We bought our samsung in 2016 and in... 2018 it started showing us ads, and then later they installed the "tv plus", uh, "feature". Which you can't uninstall so every time your toddler bumps the channel button on the remote, it will kick you out of whatever netflix/youtube/disney+ thing you're watching to go to some ad-supported BS. Over the years the UI has gone from good to almost unusably slow and laggy. Next time we move, we're trashing the 2016 samsung and getting something else, and never ever hooking it up to wifi.

When I bought a samsung tv for my home office, I explicitly never enabled the wifi, and plugged in an external FAANG device with a remote and control the TV via that. If the device gets buggy I can go buy a new one for $60.

> in Texas there were people who signed something that allowed the companies to remotely control their ac, apparently at night time it was turned up to 82

As I understand it, those people got a discount on their bill specifically _because_ they allowed for that.

> There are also concerns about control, in Texas there were people who signed something that allowed the companies to remotely control their ac, apparently at night time it was turned up to 82, I am worried about what other companies could do like smart washer ( how about allowed to wash cloths only after 10 pm ) or not allowed to use some setting like extra wash etc.

The electric utility is very clear about what would happen if you sign up for their energy saving program.

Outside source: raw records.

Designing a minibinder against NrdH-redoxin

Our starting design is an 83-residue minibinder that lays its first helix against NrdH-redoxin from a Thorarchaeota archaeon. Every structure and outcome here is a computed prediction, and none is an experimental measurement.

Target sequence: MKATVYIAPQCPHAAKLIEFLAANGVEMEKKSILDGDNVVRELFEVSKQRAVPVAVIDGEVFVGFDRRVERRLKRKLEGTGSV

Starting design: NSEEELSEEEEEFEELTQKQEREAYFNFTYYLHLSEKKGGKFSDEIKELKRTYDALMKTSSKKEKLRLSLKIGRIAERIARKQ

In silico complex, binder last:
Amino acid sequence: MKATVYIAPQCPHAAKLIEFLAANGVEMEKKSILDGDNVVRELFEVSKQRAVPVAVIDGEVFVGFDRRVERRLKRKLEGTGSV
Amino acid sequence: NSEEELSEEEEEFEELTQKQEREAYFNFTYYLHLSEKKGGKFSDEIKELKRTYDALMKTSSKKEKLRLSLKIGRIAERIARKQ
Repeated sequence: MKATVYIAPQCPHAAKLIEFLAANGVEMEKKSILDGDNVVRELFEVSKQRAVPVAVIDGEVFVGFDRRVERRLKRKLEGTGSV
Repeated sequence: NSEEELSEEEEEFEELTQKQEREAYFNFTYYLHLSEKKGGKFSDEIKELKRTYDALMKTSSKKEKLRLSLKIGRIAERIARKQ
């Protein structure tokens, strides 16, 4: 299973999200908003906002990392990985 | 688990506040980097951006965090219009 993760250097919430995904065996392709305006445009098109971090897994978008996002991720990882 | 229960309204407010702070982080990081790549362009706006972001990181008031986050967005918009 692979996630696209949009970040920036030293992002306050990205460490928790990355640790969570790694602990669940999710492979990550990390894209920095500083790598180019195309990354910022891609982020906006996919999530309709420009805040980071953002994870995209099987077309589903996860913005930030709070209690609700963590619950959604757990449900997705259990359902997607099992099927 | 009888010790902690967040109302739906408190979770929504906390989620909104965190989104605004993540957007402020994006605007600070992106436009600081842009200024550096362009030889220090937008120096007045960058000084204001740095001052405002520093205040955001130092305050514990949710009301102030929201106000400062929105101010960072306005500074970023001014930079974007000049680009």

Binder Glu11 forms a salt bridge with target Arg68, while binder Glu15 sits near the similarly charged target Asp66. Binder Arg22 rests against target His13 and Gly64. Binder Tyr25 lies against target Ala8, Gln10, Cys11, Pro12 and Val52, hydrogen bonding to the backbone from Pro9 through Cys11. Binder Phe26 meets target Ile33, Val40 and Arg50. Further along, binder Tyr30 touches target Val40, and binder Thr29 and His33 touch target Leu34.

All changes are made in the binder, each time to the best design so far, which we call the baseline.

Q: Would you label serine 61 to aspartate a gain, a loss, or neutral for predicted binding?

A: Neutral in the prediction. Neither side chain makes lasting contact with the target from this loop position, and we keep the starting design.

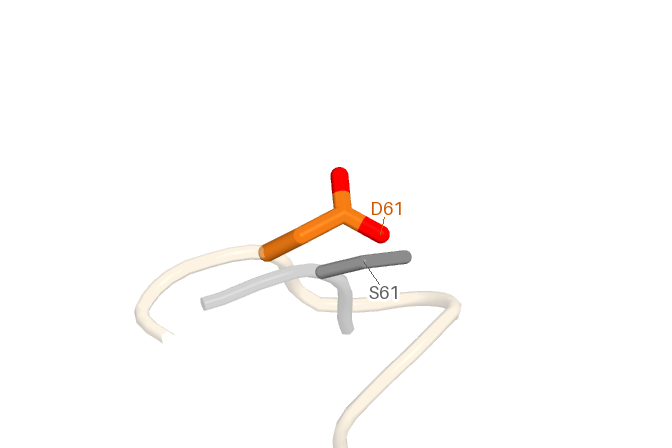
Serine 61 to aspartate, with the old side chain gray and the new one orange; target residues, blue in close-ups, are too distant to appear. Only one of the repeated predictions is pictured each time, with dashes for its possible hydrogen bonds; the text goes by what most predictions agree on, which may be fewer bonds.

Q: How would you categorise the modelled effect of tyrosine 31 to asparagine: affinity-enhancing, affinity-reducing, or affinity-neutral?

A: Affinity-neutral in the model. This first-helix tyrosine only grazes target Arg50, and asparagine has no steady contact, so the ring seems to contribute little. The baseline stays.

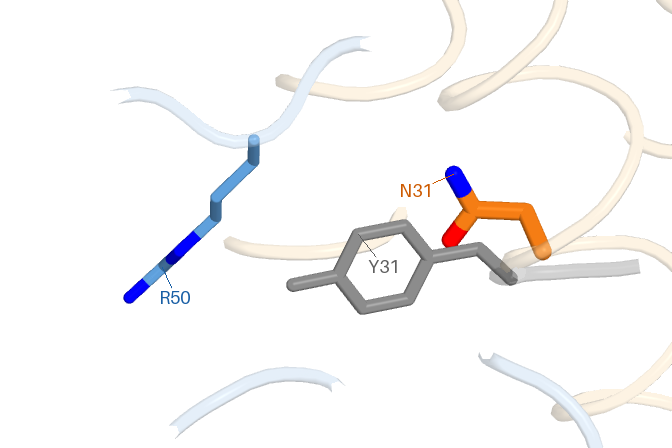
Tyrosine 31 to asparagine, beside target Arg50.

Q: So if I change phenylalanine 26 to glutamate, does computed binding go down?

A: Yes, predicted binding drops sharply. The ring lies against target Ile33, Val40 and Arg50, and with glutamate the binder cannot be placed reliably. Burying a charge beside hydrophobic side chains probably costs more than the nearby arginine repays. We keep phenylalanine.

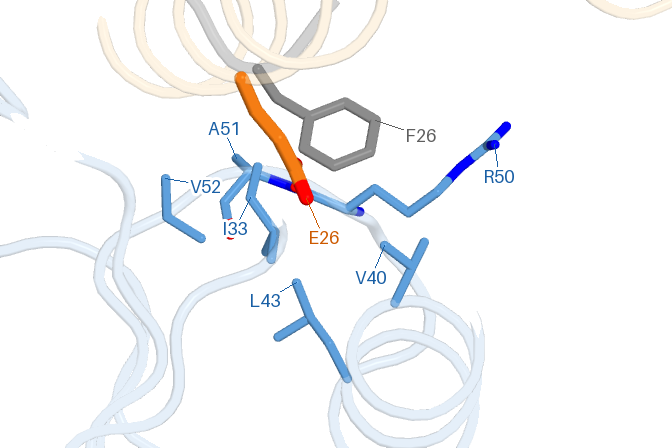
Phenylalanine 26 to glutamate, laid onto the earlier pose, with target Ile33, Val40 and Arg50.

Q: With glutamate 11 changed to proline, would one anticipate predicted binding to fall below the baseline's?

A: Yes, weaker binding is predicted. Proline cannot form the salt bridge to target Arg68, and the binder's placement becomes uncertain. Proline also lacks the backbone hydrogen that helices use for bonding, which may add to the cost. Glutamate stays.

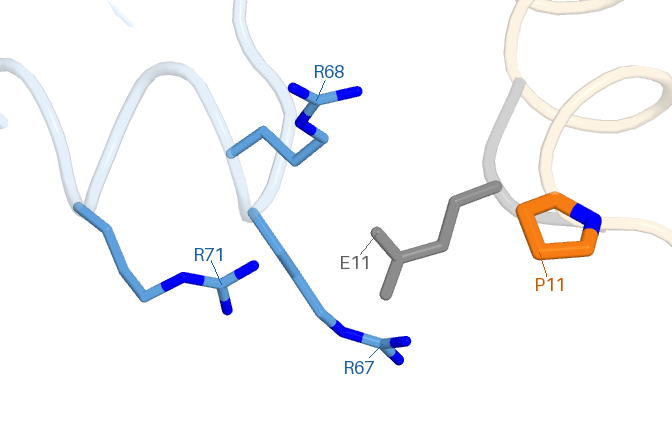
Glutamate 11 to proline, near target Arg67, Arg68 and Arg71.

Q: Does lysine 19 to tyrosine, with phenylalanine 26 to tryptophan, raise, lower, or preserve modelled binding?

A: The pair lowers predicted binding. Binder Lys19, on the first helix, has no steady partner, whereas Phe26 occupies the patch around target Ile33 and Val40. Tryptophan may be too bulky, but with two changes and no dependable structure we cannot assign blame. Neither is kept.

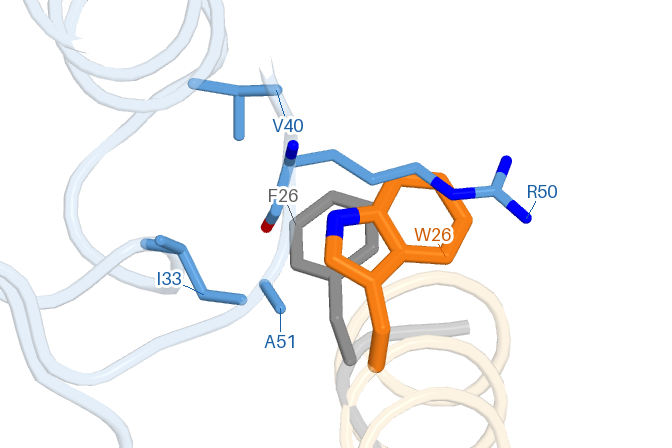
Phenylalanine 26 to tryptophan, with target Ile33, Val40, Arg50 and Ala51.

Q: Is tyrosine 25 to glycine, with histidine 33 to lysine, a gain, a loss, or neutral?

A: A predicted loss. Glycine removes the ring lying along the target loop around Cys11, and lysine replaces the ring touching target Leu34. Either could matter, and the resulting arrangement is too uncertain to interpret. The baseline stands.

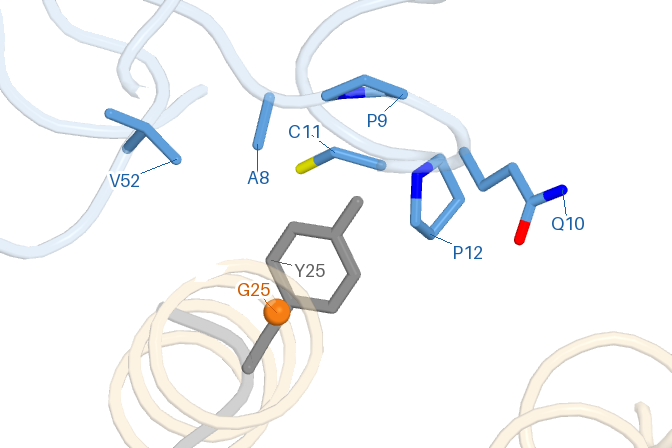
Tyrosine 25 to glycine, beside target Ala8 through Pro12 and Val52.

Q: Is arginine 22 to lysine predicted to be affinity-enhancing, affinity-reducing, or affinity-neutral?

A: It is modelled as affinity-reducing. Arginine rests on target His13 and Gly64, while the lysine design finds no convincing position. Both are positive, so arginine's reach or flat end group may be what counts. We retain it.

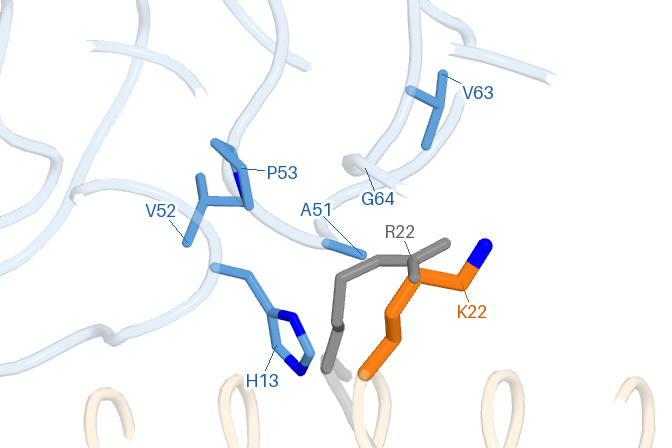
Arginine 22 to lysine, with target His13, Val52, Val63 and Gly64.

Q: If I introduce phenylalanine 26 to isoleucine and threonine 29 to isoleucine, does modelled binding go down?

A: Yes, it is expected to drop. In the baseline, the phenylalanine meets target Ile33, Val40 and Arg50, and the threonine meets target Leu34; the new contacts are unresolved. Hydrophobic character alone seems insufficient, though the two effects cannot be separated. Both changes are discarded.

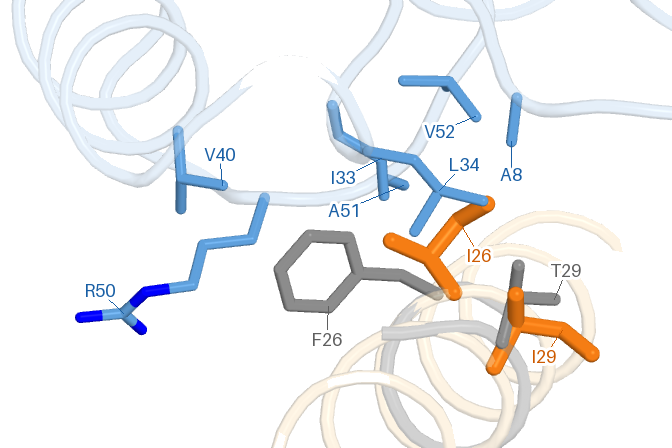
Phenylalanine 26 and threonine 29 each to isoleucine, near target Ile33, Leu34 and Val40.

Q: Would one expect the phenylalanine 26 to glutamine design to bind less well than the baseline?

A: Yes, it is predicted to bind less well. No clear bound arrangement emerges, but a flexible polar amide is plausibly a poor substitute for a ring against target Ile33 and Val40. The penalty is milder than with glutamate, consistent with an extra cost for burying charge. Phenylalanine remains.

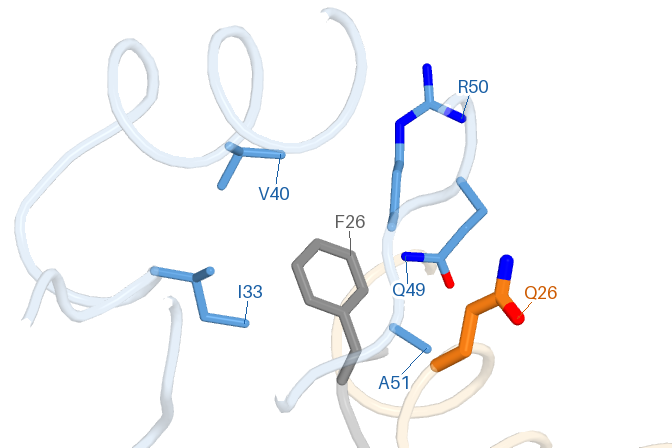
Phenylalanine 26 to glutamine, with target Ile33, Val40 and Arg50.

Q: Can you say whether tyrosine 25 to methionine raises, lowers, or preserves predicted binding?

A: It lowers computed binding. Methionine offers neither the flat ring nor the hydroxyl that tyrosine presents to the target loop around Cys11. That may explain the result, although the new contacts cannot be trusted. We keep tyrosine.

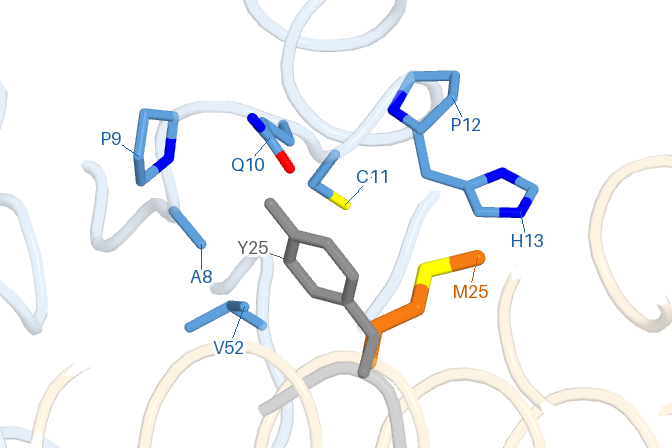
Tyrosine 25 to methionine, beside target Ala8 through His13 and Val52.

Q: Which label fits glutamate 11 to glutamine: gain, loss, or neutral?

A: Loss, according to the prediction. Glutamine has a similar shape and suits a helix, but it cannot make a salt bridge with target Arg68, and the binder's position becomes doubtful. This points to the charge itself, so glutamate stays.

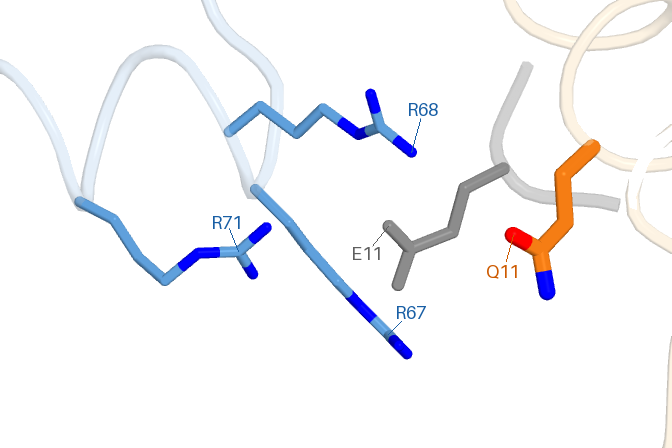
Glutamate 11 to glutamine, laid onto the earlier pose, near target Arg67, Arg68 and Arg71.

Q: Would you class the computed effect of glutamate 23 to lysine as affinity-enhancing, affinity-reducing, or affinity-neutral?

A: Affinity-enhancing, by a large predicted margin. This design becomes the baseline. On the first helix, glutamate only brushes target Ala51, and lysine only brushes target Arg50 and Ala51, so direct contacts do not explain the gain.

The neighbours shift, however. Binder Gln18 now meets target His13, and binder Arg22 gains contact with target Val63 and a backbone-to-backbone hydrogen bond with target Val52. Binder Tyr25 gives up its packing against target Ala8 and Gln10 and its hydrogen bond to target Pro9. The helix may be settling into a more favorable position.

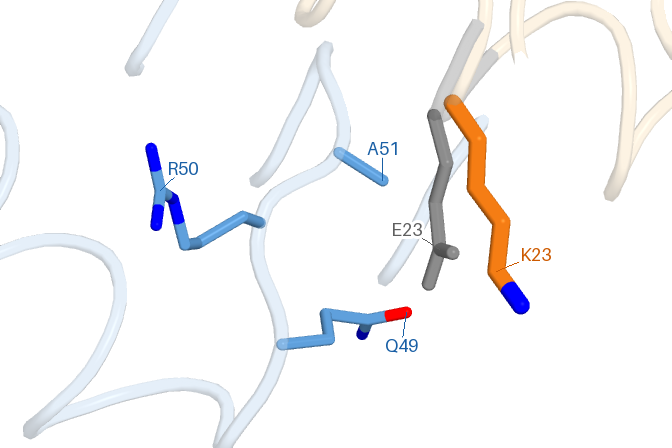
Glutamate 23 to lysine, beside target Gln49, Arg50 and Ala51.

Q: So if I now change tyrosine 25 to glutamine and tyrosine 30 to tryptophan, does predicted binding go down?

It is possible to buy a home that has an energy saving switch already installed on the A/C circuit, but you can simply request to have it removed by the utility.

Samsung TV starts playing ads ... in the US.

This kind of craziness is illegal in Europe and I honestly cannot understand why this is not regulated in the US.

My mother called me freezing cold. Her nest thermostat had a "wifi connectivity lost" message on the screen and she couldn't (or didn't know how) to turn up the heat.